_Requirement_: Only one span is wanted from the lines below: from the one with "Model: They are" up to and including the one with "The starting minibinder, 82". Copy it exactly, without images.

----- Records to use

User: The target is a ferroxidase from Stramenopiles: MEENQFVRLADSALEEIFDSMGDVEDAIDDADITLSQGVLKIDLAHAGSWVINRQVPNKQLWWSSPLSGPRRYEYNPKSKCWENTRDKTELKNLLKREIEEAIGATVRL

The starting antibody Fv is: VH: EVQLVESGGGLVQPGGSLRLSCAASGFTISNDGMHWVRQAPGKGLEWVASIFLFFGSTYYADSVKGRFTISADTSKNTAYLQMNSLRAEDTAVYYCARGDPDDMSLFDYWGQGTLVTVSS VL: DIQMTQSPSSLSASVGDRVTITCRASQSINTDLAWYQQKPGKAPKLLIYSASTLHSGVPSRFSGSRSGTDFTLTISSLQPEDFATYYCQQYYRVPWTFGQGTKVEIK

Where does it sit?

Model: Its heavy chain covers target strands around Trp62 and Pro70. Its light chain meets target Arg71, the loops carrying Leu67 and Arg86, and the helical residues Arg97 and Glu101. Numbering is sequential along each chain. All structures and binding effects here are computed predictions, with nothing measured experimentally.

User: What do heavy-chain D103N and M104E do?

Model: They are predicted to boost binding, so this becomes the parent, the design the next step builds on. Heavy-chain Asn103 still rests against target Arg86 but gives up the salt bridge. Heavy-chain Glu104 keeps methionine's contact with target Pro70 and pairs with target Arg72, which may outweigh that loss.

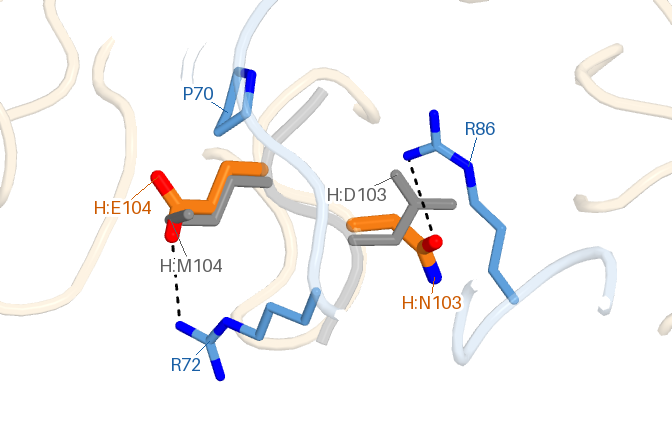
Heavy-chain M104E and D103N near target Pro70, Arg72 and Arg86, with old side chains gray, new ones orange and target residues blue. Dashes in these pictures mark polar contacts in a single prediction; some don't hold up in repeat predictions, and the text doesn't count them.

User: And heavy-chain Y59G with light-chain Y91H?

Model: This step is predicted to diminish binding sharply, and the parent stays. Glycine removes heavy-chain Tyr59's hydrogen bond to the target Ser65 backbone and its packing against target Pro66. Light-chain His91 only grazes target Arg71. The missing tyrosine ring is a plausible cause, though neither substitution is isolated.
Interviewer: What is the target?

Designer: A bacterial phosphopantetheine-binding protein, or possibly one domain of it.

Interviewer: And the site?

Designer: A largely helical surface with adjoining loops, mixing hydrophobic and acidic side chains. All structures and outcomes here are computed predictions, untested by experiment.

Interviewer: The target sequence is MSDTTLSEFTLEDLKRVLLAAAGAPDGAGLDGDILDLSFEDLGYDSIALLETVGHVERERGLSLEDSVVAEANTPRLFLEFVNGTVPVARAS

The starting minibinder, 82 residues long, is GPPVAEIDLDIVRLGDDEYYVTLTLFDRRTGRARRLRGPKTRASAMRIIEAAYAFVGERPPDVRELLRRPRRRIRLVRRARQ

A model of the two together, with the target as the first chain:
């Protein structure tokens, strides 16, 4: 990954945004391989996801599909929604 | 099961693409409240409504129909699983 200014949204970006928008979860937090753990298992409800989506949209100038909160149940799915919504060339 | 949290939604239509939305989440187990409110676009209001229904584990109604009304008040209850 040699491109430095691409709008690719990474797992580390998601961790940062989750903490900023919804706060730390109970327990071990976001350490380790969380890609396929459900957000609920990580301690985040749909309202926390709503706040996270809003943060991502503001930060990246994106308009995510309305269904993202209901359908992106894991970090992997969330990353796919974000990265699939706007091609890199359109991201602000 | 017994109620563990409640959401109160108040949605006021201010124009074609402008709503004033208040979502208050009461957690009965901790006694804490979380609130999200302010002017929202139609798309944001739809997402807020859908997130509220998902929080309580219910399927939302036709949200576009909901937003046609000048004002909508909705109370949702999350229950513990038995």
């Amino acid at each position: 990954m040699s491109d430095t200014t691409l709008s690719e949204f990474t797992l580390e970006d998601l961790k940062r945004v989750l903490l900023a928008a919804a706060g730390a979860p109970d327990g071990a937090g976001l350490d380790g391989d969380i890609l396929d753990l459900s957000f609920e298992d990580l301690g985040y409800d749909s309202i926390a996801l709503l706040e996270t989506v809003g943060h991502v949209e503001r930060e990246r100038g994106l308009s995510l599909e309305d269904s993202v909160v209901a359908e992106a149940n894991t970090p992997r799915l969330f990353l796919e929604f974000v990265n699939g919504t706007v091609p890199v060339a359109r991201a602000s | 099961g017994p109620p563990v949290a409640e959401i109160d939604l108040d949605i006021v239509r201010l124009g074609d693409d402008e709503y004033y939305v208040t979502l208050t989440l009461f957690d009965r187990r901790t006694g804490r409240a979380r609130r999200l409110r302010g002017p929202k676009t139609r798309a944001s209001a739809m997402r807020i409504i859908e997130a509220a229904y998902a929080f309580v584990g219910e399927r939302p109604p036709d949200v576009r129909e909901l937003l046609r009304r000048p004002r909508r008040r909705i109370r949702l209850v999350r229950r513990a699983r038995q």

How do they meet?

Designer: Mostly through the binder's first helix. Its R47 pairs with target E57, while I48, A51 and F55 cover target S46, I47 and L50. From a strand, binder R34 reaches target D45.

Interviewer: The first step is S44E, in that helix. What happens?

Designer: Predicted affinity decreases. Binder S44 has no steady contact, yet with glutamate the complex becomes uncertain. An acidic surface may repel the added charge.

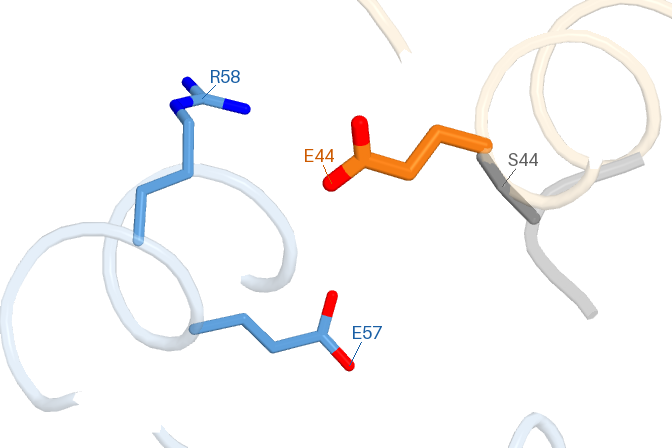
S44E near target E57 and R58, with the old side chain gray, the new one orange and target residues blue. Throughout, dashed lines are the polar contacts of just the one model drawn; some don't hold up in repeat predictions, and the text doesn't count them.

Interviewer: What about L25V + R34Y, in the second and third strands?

----------

_Result below_:
Model: They are predicted to boost binding, so this becomes the parent, the design the next step builds on. Heavy-chain Asn103 still rests against target Arg86 but gives up the salt bridge. Heavy-chain Glu104 keeps methionine's contact with target Pro70 and pairs with target Arg72, which may outweigh that loss.

Heavy-chain M104E and D103N near target Pro70, Arg72 and Arg86, with old side chains gray, new ones orange and target residues blue. Dashes in these pictures mark polar contacts in a single prediction; some don't hold up in repeat predictions, and the text doesn't count them.

User: And heavy-chain Y59G with light-chain Y91H?

Model: This step is predicted to diminish binding sharply, and the parent stays. Glycine removes heavy-chain Tyr59's hydrogen bond to the target Ser65 backbone and its packing against target Pro66. Light-chain His91 only grazes target Arg71. The missing tyrosine ring is a plausible cause, though neither substitution is isolated.
Interviewer: What is the target?

Designer: A bacterial phosphopantetheine-binding protein, or possibly one domain of it.

Interviewer: And the site?

Designer: A largely helical surface with adjoining loops, mixing hydrophobic and acidic side chains. All structures and outcomes here are computed predictions, untested by experiment.

Interviewer: The target sequence is MSDTTLSEFTLEDLKRVLLAAAGAPDGAGLDGDILDLSFEDLGYDSIALLETVGHVERERGLSLEDSVVAEANTPRLFLEFVNGTVPVARAS

The starting minibinder, 82 residues long, is GPPVAEIDLDIVRLGDDEYYVTLTLFDRRTGRARRLRGPKTRASAMRIIEAAYAFVGERPPDVRELLRRPRRRIRLVRRARQ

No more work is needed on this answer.